Characters in order of appearance
| Trulove |
John Tomlinson |
| Anne his daughter |
Helen
Donath |
| Tom Rakewell |
Robert Tear |
| Nick Shadow |
Donald McIntyre |
| Mother Goose |
Patricia Payne |
| Baba The Turk |
Sarah Walker |
| Sellem Keeper
of the
Madhouse |
John Dobson |
Whores
Roaring Boys
Servants
Citizens
Madmen |
|
Review
The Stage: Anthony Merryn
Concluding the
London Stravinsky Festival, Covent Garden put on an impressive revival
of the 1979 production of The Rake’s Progress.
Once again we were captivate by this unique work, almost
old-fashioned in its Mozartian formality of solos, ensembles and
choruses with orchestral accompaniment, “opera” as distinct from “music
theatre”, but brought into the twentieth century by the composer’s
interlacing of piquancies and subtly individual orchestration.

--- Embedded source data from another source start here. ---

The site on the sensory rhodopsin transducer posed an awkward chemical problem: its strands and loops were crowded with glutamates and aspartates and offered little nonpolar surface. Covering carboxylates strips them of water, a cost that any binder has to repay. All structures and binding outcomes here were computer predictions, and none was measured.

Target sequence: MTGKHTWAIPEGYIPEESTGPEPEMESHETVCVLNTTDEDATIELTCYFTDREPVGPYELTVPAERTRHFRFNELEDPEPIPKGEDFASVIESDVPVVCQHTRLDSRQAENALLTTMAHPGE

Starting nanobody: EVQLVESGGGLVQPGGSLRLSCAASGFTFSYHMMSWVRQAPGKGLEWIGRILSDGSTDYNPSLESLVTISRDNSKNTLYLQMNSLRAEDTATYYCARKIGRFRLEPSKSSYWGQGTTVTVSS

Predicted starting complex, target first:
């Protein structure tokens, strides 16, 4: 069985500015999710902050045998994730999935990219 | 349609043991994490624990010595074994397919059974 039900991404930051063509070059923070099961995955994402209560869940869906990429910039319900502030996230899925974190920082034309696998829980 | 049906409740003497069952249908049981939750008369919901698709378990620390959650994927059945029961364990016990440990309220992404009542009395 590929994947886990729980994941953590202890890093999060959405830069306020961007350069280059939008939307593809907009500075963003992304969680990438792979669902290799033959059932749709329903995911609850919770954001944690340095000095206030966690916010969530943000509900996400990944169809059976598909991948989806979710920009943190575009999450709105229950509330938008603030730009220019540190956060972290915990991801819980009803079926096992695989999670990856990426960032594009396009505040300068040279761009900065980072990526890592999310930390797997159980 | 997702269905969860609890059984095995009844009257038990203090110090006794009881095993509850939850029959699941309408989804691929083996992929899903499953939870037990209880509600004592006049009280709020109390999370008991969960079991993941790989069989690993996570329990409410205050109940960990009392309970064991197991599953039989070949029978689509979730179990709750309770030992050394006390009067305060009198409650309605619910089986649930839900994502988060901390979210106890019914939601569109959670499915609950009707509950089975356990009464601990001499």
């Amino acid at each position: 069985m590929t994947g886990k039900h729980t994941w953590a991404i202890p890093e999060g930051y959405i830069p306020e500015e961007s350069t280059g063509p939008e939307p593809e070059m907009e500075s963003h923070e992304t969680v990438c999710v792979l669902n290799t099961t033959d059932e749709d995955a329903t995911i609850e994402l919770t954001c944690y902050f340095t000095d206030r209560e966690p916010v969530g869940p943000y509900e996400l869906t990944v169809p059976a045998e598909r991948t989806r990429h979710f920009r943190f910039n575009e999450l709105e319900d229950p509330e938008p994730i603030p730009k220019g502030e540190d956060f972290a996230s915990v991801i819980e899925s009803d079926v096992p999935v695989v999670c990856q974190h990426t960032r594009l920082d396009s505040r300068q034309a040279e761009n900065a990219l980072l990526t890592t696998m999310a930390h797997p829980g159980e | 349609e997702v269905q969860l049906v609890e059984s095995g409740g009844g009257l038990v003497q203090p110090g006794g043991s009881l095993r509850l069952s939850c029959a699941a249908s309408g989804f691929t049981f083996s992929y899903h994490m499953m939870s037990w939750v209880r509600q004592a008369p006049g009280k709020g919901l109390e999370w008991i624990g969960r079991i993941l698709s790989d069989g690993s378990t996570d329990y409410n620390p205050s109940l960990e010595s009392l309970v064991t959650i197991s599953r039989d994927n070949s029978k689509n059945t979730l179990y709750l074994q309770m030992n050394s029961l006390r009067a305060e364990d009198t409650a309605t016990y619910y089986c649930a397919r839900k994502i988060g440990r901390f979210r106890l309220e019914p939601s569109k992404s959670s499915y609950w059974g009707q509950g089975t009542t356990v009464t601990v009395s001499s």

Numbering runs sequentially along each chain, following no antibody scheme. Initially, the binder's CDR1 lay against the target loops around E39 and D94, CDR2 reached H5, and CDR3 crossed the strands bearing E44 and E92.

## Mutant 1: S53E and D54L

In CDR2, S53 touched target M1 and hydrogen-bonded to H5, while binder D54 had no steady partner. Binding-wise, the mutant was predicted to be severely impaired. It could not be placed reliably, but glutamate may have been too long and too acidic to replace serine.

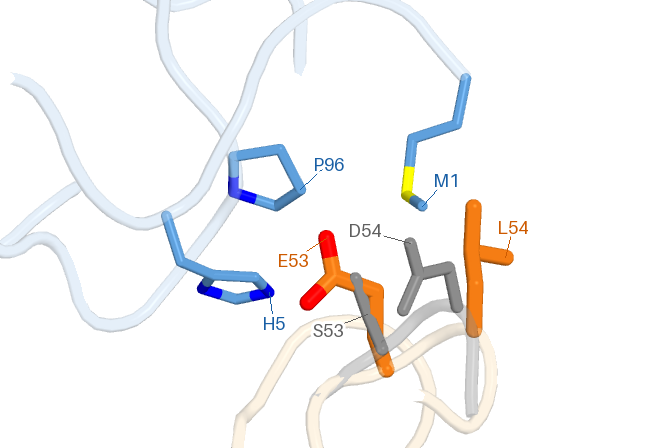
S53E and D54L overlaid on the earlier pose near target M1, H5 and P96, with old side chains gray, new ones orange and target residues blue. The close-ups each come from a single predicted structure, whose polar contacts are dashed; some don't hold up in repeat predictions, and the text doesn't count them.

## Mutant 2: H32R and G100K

W.H. Auden and Chester Kallman’s libretto is a fable with a
conventional moral tacked to it, cool, unsentimental, uncynical, the
characters more or less perfunctory, leaving us little room for pity or
morality.
Elijah Moshinsky’s staging has an appropriate artificiality in its
grotesquerie, movement and grouping. Yet, if we are distanced, we
are gripped throughout, musically enchanted, feasted with first-rate
singing, even held by the occasional dramatic or moving moment from
Tom’s desperate card-playing with the Devil, or Anne’s lullaby over the
demented Tom in Bedlam.
Robert Tear repeated his outstanding portrayal of the anti-hero
Rake, no weak degenerate but firm and full-blooded, the voice sure and
admirably controlled, words consistently clear.
Donald McIntyre was again the Mephistophelean, Nick Shadow,
avoiding temptation to melodramatic exaggeration. A new Trulove in John
Tomlinson ensured, it goes without saying, faultless enunciation of
words and sonorous delivery.
Helen Donath returned to sing Anne, gentle in her sorrow, richly
eloquent in her first act aria, tender in her lullaby, always
assured, never lapsing to false emotionalism. Sarah Walker made a
lively new Baba the Turk, and Matthew Best impressed with his brief
appearance as a new Madhouse Keeper. Familiar figures adding musically
to the animation were Patricia Payne’s sensual Mother Goose and john
Dobson’s flamboyant Sellem.
David Atherton’s conducting maintained a firm grip and enabled the
orchestral beauties and harshnesses to make their fullest effect.